Action item - Starting at the line that contains "Where do they meet?" and stopping at the line that contains "User: How do", restate each line of the records below exactly. Omit the pictures.

Provided records Block Start

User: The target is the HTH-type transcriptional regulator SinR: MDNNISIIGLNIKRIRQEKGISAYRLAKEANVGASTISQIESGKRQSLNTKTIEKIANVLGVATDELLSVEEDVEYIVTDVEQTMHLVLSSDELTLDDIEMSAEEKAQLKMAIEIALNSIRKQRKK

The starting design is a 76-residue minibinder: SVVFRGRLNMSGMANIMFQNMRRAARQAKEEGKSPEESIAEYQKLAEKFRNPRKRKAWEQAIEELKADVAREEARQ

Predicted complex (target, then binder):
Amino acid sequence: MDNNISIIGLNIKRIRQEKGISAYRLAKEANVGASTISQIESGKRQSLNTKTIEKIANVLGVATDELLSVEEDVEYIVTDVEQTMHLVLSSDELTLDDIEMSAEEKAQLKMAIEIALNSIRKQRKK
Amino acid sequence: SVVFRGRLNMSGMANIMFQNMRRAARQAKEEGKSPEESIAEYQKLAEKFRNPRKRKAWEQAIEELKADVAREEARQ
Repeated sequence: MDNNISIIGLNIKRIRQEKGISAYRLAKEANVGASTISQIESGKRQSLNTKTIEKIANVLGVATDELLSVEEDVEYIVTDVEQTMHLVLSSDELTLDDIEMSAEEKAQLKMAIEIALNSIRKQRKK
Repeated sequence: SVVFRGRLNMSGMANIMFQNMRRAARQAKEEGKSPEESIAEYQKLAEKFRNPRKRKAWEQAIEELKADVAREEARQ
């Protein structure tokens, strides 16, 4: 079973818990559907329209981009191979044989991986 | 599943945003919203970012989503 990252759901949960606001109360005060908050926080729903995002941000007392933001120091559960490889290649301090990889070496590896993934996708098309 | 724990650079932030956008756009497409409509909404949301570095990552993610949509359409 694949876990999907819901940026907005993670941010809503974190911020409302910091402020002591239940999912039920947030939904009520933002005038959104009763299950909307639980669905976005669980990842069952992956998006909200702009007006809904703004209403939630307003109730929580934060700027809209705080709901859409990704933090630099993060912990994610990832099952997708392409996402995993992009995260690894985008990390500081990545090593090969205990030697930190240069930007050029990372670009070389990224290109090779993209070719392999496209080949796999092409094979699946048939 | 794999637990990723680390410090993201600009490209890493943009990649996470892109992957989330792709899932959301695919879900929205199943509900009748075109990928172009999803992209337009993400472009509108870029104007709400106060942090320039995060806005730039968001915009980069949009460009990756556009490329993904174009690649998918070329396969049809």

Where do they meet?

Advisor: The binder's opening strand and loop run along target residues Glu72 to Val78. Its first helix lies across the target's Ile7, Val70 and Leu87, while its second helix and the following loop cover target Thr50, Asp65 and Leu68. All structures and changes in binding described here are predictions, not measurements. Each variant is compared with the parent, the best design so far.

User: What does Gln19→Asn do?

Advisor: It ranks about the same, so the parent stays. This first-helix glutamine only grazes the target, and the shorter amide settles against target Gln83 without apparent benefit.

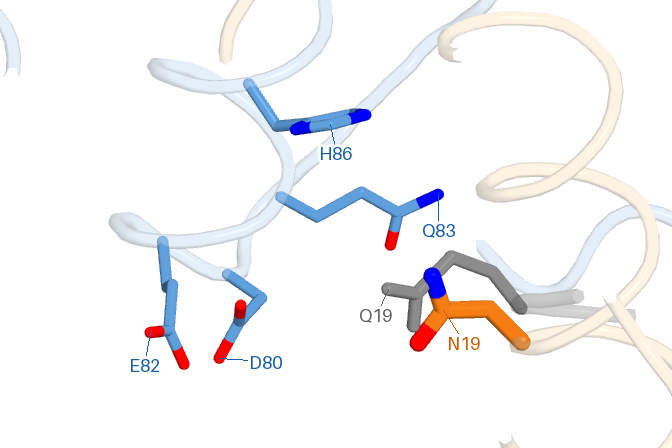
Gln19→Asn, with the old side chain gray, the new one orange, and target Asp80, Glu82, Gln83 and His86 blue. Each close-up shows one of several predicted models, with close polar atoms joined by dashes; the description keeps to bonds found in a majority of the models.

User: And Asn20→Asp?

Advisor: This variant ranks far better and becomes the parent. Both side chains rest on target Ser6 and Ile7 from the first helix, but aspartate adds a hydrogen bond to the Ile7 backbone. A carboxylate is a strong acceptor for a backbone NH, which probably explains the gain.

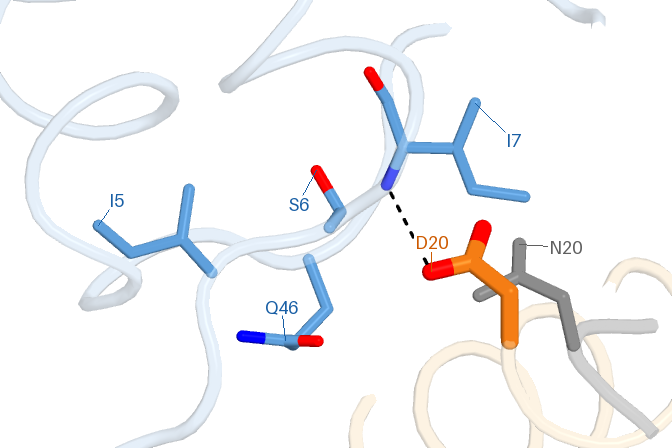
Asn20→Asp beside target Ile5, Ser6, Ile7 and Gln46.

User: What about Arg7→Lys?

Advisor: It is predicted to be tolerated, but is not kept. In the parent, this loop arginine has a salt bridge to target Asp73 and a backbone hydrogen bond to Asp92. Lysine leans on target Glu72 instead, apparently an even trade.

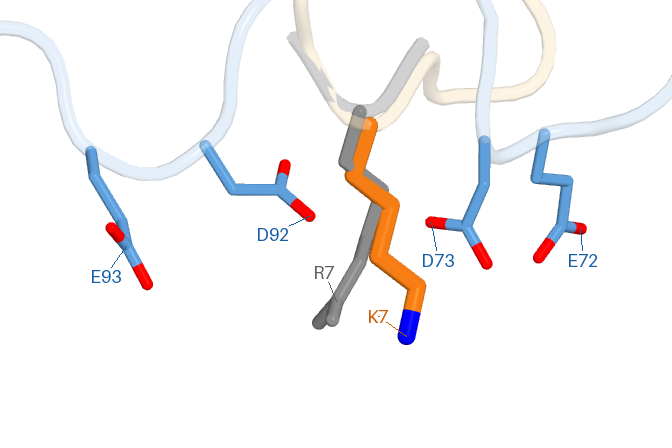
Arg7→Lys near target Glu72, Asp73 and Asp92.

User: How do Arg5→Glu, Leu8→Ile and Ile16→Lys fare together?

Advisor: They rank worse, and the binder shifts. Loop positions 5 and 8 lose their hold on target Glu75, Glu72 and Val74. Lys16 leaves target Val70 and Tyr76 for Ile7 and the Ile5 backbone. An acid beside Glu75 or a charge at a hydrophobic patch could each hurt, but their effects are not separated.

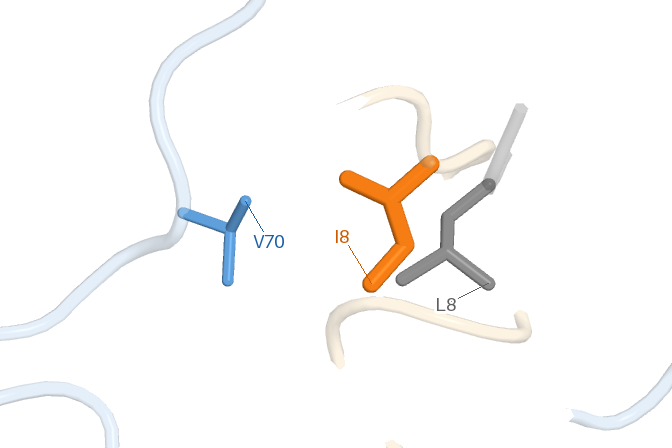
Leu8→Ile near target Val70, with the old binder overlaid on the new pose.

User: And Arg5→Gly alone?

Provided records Block End
Provided records Block Start

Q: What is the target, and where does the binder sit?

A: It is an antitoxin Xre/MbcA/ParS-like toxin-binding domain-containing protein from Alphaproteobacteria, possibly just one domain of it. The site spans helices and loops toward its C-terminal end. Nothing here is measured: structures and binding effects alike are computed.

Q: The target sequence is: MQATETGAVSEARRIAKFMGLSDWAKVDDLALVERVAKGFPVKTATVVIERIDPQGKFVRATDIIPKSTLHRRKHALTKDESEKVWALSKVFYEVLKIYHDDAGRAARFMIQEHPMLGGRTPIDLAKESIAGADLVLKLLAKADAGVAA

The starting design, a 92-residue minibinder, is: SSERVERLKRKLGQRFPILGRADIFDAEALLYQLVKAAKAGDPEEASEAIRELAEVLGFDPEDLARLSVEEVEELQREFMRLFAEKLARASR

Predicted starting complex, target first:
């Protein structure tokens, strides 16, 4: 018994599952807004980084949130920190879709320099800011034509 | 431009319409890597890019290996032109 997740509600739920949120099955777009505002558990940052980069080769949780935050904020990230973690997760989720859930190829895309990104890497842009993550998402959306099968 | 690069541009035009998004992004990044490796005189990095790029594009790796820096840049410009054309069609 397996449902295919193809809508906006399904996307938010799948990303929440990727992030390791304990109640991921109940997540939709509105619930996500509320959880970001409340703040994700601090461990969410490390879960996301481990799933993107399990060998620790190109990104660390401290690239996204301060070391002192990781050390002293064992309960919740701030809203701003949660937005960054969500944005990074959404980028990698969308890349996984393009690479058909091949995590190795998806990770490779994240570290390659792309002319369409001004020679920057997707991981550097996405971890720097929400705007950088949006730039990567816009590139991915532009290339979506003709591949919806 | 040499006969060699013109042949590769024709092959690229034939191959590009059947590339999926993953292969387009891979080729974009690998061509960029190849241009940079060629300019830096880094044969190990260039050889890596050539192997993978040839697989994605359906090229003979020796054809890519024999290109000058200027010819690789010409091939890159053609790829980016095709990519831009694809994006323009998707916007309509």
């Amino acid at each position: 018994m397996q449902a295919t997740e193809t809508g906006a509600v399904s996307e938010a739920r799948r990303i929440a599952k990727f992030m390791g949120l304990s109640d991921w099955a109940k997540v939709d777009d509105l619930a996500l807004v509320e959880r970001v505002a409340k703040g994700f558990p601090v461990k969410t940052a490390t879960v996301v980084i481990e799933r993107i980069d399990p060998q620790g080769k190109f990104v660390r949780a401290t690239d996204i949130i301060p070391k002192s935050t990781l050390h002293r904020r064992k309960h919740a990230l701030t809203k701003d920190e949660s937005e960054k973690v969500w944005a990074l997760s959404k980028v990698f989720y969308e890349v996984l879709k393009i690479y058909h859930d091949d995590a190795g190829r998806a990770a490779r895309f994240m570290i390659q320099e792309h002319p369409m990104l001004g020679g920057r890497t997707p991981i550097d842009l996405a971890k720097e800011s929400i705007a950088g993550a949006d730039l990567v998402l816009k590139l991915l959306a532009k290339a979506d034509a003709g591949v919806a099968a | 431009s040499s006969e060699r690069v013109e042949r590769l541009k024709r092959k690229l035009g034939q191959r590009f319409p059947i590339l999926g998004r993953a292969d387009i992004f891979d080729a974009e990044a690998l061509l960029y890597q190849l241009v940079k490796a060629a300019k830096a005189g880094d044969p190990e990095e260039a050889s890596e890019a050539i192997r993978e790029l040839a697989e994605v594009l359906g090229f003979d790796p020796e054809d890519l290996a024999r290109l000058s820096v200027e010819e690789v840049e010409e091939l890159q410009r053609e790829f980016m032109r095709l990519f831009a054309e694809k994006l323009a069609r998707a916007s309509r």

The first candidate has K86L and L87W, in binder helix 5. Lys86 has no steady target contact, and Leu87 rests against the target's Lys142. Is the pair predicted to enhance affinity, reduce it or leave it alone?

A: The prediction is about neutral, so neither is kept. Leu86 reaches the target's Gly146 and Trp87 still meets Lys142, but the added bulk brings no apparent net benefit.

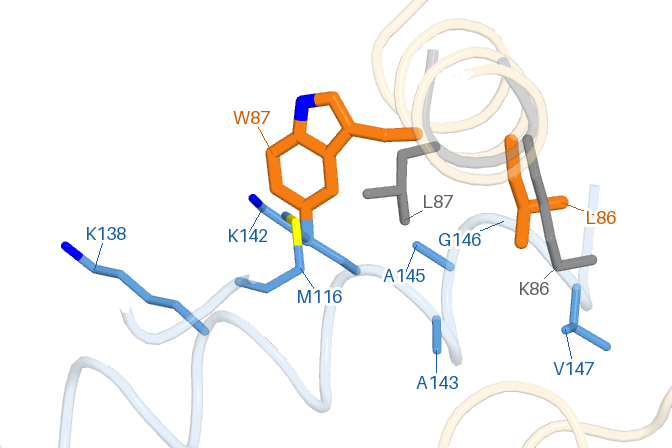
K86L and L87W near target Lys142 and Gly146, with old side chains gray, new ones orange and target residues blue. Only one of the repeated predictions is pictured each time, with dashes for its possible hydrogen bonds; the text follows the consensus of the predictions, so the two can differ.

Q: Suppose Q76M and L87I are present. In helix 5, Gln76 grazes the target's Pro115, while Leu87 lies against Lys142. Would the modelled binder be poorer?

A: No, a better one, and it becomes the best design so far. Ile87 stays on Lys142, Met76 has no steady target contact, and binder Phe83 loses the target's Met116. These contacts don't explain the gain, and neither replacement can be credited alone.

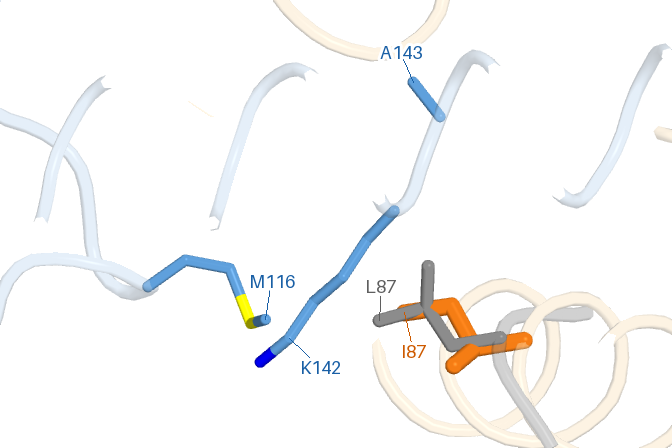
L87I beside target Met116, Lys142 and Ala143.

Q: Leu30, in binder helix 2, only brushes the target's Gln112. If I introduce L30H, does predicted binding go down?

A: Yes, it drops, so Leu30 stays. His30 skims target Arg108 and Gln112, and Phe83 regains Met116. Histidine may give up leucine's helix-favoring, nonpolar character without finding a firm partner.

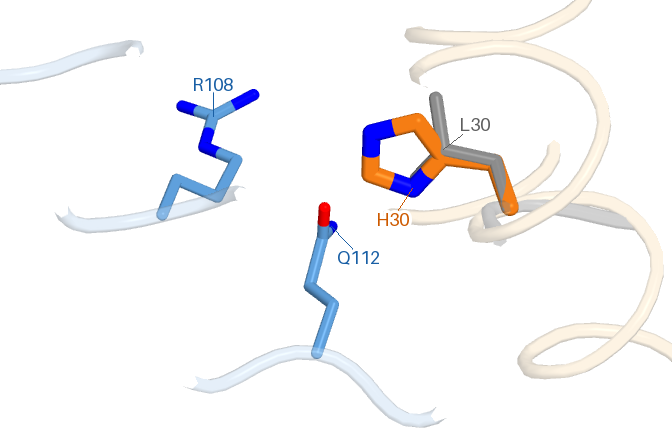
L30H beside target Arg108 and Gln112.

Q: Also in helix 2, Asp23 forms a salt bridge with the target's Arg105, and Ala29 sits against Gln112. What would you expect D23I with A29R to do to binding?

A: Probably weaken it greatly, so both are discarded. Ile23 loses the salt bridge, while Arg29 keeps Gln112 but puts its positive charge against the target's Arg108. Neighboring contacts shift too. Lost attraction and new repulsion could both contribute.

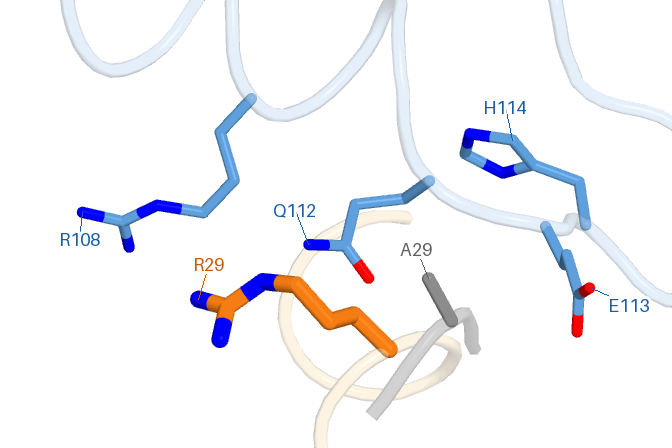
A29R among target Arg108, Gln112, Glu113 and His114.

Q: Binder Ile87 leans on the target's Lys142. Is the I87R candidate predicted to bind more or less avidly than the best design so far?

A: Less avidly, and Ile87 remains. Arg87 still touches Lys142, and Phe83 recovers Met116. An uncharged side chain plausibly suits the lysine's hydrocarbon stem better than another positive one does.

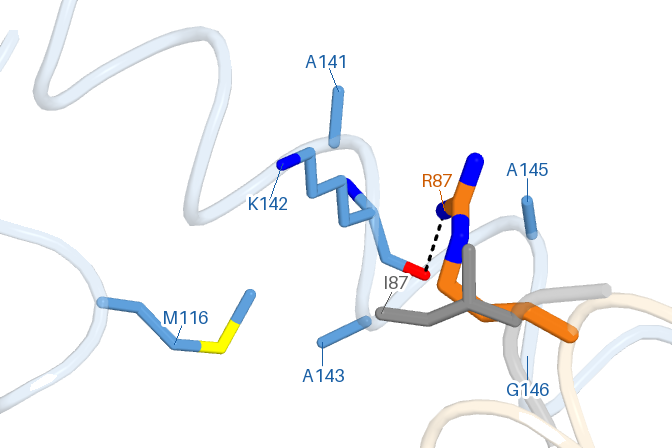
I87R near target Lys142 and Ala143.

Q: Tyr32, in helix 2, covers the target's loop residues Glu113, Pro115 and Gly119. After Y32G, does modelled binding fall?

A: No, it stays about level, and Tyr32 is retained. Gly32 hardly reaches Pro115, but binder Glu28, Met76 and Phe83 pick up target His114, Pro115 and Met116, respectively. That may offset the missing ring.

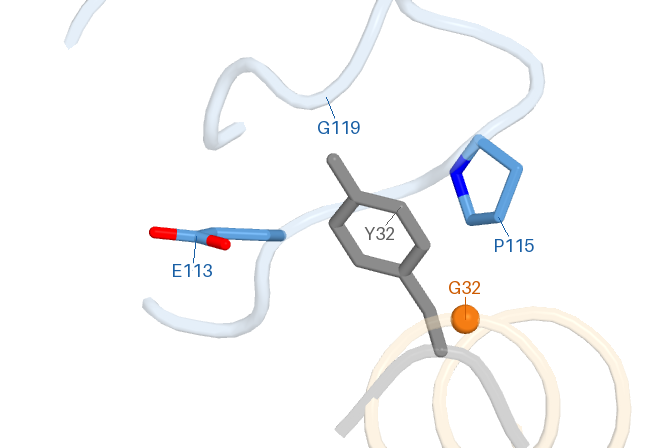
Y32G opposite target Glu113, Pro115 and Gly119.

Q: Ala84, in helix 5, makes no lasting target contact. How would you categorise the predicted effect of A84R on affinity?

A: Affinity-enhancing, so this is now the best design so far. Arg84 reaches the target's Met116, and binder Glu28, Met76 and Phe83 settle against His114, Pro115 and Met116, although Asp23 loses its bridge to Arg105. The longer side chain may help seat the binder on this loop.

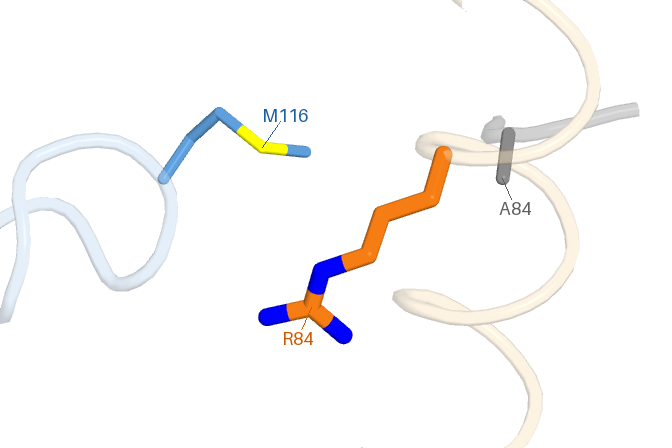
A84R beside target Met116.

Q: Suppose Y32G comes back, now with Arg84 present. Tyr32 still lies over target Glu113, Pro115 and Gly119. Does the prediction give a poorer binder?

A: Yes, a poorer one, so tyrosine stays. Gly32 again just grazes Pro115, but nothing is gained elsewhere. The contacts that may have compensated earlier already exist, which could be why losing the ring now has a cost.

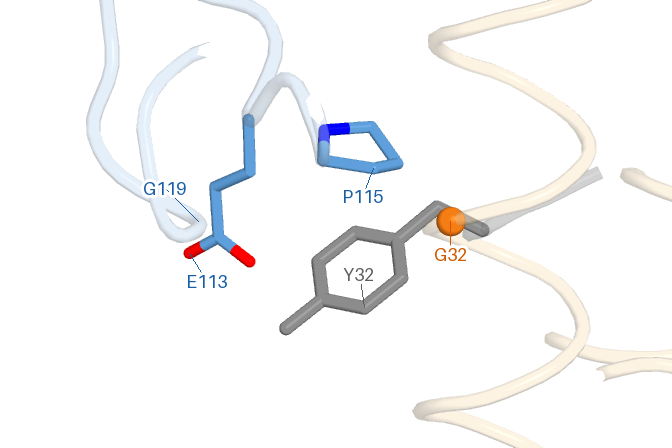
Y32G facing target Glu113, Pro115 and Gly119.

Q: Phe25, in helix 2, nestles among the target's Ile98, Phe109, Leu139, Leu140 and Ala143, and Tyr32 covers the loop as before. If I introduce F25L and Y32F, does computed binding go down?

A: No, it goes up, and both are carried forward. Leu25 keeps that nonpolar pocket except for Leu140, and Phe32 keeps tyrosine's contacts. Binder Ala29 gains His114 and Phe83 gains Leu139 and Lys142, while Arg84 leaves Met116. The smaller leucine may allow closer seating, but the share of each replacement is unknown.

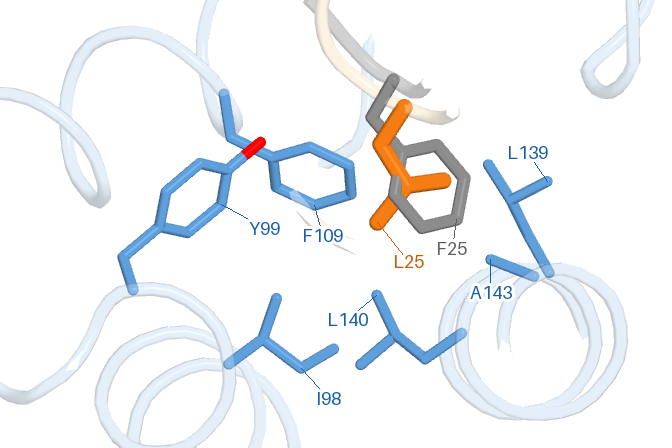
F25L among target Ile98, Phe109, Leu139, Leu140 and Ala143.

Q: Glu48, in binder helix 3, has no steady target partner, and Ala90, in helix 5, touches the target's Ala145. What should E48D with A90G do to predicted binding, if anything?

Provided records Block End

Answer box -
Where do they meet?

Advisor: The binder's opening strand and loop run along target residues Glu72 to Val78. Its first helix lies across the target's Ile7, Val70 and Leu87, while its second helix and the following loop cover target Thr50, Asp65 and Leu68. All structures and changes in binding described here are predictions, not measurements. Each variant is compared with the parent, the best design so far.

User: What does Gln19→Asn do?

Advisor: It ranks about the same, so the parent stays. This first-helix glutamine only grazes the target, and the shorter amide settles against target Gln83 without apparent benefit.

Gln19→Asn, with the old side chain gray, the new one orange, and target Asp80, Glu82, Gln83 and His86 blue. Each close-up shows one of several predicted models, with close polar atoms joined by dashes; the description keeps to bonds found in a majority of the models.

User: And Asn20→Asp?

Advisor: This variant ranks far better and becomes the parent. Both side chains rest on target Ser6 and Ile7 from the first helix, but aspartate adds a hydrogen bond to the Ile7 backbone. A carboxylate is a strong acceptor for a backbone NH, which probably explains the gain.

Asn20→Asp beside target Ile5, Ser6, Ile7 and Gln46.

User: What about Arg7→Lys?

Advisor: It is predicted to be tolerated, but is not kept. In the parent, this loop arginine has a salt bridge to target Asp73 and a backbone hydrogen bond to Asp92. Lysine leans on target Glu72 instead, apparently an even trade.

Arg7→Lys near target Glu72, Asp73 and Asp92.

User: How do Arg5→Glu, Leu8→Ile and Ile16→Lys fare together?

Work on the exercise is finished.